Yocto is a build automation framework and cross-compile environment used to
create custom Linux distributions/board support packages for embedded devices.
Primary dependencies are
- tinycompress
- ffmpeg
- PipeWire
- WirePlumber
The `tinycompress` library is what provides the compressed offload API. It makes
`ioctl()` calls to the underlying kernel driver/sound subsystem.
`ffmpeg` is a dependency for the example `fcplay` utility provided by
`tinycompress`. It's also used in `pw-cat` to read basic metadata of the encoded
media. This is then used to determine and negotiate the format with the compressed
sink node.
`PipeWire` is where the compressed sink node would reside and `WirePlumber` acting
as the session manager for `PipeWire`.
Going into how Yocto works is beyond the scope of what can be covered in a blog
post. Basic Yocto project concepts can be found [here](https://docs.yoctoproject.org/overview-manual/concepts.html?highlight=meta+layer#yocto-project-concepts).
In Yocto speak, a custom
[meta layer](https://github.com/asymptotic-io/meta-asymptotic) was written.

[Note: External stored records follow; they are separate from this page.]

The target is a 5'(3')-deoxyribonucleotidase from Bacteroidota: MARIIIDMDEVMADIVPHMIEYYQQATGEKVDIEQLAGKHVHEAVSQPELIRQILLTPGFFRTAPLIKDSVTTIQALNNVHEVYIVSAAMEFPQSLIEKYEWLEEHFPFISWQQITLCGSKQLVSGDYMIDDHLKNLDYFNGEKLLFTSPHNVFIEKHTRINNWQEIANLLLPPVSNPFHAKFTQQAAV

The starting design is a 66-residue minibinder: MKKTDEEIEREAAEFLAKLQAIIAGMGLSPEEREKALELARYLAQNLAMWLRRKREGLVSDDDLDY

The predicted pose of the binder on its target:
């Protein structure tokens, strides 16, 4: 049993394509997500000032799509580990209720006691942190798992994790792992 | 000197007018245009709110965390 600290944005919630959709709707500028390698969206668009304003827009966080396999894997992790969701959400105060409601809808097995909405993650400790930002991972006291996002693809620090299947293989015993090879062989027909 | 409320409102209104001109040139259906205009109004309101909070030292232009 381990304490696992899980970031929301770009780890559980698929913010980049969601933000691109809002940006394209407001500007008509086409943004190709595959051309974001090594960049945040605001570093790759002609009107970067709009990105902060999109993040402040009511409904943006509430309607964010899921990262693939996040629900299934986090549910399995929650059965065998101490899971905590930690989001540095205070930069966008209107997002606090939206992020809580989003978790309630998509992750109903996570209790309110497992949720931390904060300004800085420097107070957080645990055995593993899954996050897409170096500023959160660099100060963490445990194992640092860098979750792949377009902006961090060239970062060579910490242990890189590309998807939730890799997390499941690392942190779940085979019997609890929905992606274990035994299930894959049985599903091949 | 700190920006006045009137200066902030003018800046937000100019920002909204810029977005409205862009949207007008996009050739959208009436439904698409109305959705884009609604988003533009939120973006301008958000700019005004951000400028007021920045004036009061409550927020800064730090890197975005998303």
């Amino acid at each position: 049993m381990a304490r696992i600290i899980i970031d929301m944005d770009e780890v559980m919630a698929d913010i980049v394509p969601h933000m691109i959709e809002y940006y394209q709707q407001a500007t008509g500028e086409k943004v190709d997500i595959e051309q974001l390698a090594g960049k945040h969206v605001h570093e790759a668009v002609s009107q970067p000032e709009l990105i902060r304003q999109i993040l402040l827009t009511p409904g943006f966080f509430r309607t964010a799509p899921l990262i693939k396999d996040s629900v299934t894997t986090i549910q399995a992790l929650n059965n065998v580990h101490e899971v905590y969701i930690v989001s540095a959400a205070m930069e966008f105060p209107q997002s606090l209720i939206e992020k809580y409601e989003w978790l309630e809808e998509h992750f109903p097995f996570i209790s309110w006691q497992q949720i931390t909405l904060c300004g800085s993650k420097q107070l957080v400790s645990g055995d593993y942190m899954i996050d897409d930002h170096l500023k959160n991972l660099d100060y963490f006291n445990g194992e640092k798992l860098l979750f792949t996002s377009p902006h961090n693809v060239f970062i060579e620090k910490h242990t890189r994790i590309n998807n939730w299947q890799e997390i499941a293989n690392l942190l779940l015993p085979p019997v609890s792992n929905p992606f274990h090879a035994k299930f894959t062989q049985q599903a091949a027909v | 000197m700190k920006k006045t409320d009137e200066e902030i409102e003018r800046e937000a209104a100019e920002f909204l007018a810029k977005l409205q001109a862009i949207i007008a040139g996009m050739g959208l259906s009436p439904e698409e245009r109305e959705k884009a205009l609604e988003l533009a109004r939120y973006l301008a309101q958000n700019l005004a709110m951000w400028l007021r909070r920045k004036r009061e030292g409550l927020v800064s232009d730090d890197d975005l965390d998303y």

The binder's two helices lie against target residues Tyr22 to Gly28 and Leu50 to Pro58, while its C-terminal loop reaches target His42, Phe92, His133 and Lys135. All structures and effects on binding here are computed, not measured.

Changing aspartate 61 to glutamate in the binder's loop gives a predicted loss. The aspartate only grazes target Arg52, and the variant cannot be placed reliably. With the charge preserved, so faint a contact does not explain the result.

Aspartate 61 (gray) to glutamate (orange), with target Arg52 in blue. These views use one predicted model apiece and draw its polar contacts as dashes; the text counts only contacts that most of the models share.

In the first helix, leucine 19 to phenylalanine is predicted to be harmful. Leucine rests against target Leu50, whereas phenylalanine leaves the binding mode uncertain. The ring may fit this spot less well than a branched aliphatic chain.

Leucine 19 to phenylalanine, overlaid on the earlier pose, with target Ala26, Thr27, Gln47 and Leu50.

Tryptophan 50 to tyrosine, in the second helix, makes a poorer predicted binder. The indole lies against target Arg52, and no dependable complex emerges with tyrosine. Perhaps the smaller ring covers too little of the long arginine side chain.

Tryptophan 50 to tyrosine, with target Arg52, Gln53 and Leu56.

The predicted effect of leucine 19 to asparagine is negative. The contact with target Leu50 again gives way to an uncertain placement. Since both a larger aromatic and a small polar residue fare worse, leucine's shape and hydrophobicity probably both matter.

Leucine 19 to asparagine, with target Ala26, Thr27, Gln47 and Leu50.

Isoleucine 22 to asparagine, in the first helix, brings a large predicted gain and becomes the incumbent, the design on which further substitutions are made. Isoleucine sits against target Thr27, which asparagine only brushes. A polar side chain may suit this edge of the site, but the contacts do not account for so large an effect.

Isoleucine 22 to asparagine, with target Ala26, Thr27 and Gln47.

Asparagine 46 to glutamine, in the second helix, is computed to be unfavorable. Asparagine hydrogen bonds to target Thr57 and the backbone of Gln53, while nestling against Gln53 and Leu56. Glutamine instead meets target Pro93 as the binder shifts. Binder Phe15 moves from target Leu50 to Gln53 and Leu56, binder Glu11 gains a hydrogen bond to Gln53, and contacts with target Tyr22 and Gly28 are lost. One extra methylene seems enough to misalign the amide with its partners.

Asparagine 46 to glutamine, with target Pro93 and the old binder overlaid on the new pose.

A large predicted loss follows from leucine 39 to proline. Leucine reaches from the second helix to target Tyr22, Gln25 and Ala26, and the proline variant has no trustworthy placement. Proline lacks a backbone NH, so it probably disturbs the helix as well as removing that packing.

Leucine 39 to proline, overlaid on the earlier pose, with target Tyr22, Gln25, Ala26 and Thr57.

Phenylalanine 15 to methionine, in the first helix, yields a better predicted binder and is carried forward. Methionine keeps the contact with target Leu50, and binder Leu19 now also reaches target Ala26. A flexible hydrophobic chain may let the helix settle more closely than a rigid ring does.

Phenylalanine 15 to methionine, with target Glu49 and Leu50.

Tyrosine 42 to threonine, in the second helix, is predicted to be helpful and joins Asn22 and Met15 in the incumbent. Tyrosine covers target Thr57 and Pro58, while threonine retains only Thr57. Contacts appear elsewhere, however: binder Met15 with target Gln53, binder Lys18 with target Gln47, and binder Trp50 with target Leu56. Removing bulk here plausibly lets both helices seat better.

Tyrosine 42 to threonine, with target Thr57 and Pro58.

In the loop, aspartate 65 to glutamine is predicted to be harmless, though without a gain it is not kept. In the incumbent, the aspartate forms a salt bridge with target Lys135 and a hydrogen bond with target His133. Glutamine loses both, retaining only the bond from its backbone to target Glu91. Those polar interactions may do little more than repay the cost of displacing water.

Yocto makes it quite easy to build `autoconf` based projects. A new `tinycompress`
[bitbake recipe](https://github.com/asymptotic-io/meta-asymptotic/blob/master/recipes-multimedia/tinycompress/tinycompress.bb)

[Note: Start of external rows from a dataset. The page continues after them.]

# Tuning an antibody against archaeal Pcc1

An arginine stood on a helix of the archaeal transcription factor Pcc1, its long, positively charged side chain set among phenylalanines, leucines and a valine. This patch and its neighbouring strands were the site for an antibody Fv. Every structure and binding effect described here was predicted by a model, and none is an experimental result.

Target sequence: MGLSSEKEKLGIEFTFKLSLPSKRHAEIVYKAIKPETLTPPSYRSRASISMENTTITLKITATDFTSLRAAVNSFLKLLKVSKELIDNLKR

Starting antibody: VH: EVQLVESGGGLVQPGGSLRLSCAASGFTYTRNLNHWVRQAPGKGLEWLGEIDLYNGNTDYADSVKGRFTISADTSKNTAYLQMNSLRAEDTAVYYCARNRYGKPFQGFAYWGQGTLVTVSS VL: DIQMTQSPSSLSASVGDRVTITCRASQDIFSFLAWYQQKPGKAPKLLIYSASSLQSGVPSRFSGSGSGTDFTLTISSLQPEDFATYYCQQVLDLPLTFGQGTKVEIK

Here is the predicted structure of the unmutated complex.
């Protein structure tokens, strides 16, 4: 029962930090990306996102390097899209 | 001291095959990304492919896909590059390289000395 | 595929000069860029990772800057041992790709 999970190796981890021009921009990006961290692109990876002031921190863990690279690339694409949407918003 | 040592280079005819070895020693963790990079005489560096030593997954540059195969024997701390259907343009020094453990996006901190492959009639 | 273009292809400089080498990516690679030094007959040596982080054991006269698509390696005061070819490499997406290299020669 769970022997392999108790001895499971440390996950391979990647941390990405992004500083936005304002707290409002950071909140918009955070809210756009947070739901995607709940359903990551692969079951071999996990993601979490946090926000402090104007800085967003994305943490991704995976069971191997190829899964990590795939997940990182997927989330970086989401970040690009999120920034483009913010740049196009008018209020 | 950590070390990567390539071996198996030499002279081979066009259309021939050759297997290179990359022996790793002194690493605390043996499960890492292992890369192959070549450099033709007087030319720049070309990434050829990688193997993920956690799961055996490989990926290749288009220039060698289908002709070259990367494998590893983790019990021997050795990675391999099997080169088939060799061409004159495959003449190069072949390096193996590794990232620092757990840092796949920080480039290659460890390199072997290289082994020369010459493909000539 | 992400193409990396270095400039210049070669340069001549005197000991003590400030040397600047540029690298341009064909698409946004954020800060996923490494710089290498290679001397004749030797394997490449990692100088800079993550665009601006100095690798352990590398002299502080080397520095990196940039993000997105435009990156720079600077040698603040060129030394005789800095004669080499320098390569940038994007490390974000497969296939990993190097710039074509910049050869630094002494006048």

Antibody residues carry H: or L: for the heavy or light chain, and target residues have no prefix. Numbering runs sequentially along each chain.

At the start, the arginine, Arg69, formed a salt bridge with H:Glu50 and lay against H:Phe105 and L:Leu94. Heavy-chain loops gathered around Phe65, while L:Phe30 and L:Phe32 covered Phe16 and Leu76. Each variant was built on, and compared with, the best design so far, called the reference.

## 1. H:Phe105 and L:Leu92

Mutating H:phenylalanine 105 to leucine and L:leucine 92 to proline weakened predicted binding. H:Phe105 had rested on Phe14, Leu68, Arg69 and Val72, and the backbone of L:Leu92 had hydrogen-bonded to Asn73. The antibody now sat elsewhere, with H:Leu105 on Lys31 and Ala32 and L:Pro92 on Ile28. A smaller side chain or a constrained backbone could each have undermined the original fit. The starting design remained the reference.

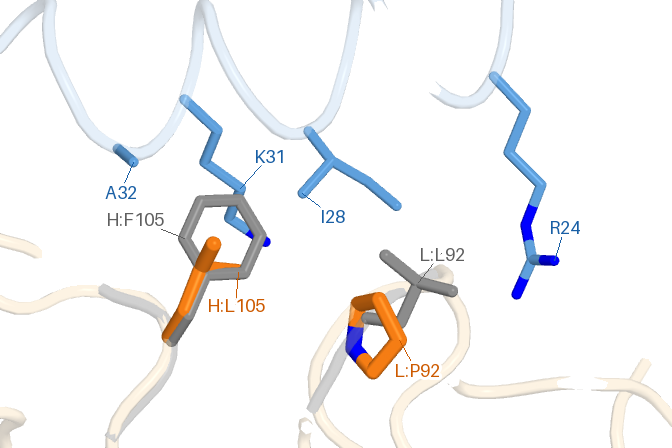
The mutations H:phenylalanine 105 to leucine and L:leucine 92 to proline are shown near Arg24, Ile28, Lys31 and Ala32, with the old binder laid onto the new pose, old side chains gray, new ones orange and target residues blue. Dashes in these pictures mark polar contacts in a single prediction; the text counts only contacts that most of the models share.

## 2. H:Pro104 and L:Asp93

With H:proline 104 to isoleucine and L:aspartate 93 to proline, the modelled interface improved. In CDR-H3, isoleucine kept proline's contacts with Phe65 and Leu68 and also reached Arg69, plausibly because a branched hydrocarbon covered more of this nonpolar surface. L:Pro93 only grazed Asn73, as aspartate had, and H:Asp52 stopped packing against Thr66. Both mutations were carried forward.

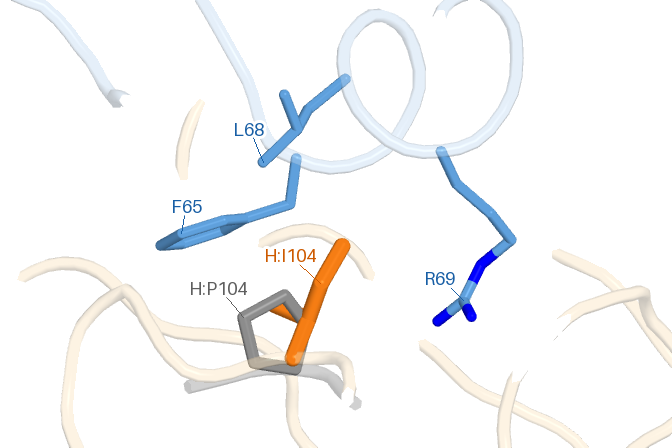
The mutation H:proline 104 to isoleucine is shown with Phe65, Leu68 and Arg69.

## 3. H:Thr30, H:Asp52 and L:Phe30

was written to build the latest sources from upstream and also include the
`fcplay` and `cplay` utilities for initial testing.
The existing PipeWire and WirePlumber recipes were modified to point to custom git
sources with minor changes to default settings included as part of the build.
## Updates since the original work
Since we completed the original patches, a number of changes have happened thanks
to the community (primarily Carlos Giani). These include:
- A device plugin for autodetecting compress nodes on the system
- Replacing `tinycompress` with an internal library to make all the requisite
`ioctl()`s
- Compressed format detection (which was previously waiting on
[an upstream API addition we implemented in `tinycompress`](https://github.com/alsa-project/tinycompress/pull/16)
## Future work
- Make compressed sink node provide clocking information. While the
API provides a method to retrieve the timestamp information, the relevant
timestamp fields seem to be not populated by the `q6asm-dai` driver.
- Validate other encoded formats. So far only MP3 and FLAC have been validated.
- May be the wider community can help test this on other hardware.
- Add capability to GStreamer plugin to work with compressed sink node. This
would also help in validating pause and resume.